SOURCE DATA
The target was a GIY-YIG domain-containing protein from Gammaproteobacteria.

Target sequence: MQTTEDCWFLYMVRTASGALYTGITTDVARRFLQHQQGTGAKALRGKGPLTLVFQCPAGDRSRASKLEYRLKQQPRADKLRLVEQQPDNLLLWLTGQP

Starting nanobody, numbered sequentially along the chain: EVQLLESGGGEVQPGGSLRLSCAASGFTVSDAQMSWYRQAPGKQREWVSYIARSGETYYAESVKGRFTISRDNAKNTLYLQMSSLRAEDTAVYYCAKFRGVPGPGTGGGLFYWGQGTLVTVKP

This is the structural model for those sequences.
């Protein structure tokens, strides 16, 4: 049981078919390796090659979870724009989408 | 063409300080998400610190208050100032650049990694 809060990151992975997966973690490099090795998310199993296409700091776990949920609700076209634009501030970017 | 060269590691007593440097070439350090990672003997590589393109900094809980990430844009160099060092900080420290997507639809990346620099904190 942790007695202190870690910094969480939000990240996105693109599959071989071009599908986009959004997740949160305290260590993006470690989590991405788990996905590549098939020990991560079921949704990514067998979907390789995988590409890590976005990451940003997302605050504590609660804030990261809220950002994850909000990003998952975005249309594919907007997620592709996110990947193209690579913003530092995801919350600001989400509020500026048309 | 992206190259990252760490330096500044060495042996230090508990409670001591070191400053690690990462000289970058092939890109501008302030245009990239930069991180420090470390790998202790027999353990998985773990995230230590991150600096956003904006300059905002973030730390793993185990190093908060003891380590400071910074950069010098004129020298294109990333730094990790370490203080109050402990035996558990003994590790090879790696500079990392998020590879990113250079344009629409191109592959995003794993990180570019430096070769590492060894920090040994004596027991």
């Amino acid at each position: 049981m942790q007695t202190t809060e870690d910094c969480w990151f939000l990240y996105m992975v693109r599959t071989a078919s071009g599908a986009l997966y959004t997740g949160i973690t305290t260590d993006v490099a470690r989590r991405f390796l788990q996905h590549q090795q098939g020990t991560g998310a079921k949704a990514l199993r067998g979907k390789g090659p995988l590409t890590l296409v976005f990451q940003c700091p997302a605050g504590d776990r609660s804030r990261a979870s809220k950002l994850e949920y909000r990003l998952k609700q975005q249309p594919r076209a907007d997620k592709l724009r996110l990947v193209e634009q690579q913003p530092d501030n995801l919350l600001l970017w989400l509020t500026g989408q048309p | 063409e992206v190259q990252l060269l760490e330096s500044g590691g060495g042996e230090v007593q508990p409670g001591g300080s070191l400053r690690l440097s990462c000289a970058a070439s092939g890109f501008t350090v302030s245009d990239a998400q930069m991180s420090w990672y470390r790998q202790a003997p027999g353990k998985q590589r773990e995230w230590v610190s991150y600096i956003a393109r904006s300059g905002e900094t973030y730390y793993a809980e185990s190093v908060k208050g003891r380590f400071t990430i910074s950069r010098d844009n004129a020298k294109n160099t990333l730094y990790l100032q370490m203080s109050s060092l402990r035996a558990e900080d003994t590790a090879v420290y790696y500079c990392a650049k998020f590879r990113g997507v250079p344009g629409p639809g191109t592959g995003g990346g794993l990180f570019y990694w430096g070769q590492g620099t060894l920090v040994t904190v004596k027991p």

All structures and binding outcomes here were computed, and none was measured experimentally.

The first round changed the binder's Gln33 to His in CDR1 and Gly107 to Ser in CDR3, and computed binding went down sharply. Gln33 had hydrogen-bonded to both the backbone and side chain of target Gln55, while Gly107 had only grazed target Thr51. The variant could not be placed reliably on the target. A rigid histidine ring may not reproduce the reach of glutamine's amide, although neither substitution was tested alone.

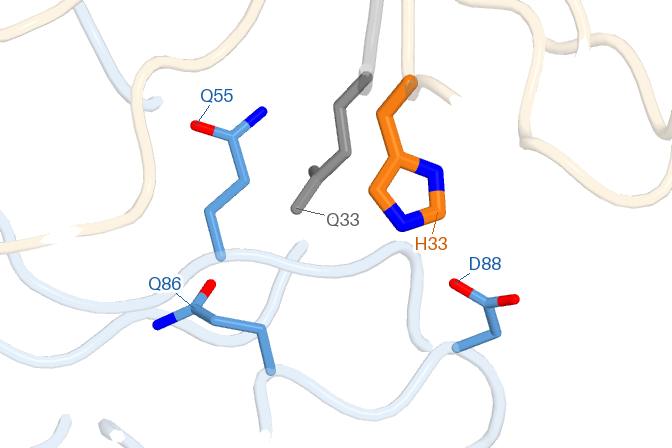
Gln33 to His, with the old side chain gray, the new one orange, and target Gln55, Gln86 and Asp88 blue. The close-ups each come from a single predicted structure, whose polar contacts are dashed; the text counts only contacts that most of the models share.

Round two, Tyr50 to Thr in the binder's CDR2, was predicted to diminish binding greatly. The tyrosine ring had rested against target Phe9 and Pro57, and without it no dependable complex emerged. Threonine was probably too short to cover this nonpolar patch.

ACTIVITY
Output must consist only of the listing's lines from the first through the line with "This is the", reproduced word for word.

EXPECTED OUTPUT
The target was a GIY-YIG domain-containing protein from Gammaproteobacteria.

Target sequence: MQTTEDCWFLYMVRTASGALYTGITTDVARRFLQHQQGTGAKALRGKGPLTLVFQCPAGDRSRASKLEYRLKQQPRADKLRLVEQQPDNLLLWLTGQP

Starting nanobody, numbered sequentially along the chain: EVQLLESGGGEVQPGGSLRLSCAASGFTVSDAQMSWYRQAPGKQREWVSYIARSGETYYAESVKGRFTISRDNAKNTLYLQMSSLRAEDTAVYYCAKFRGVPGPGTGGGLFYWGQGTLVTVKP

This is the structural model for those sequences.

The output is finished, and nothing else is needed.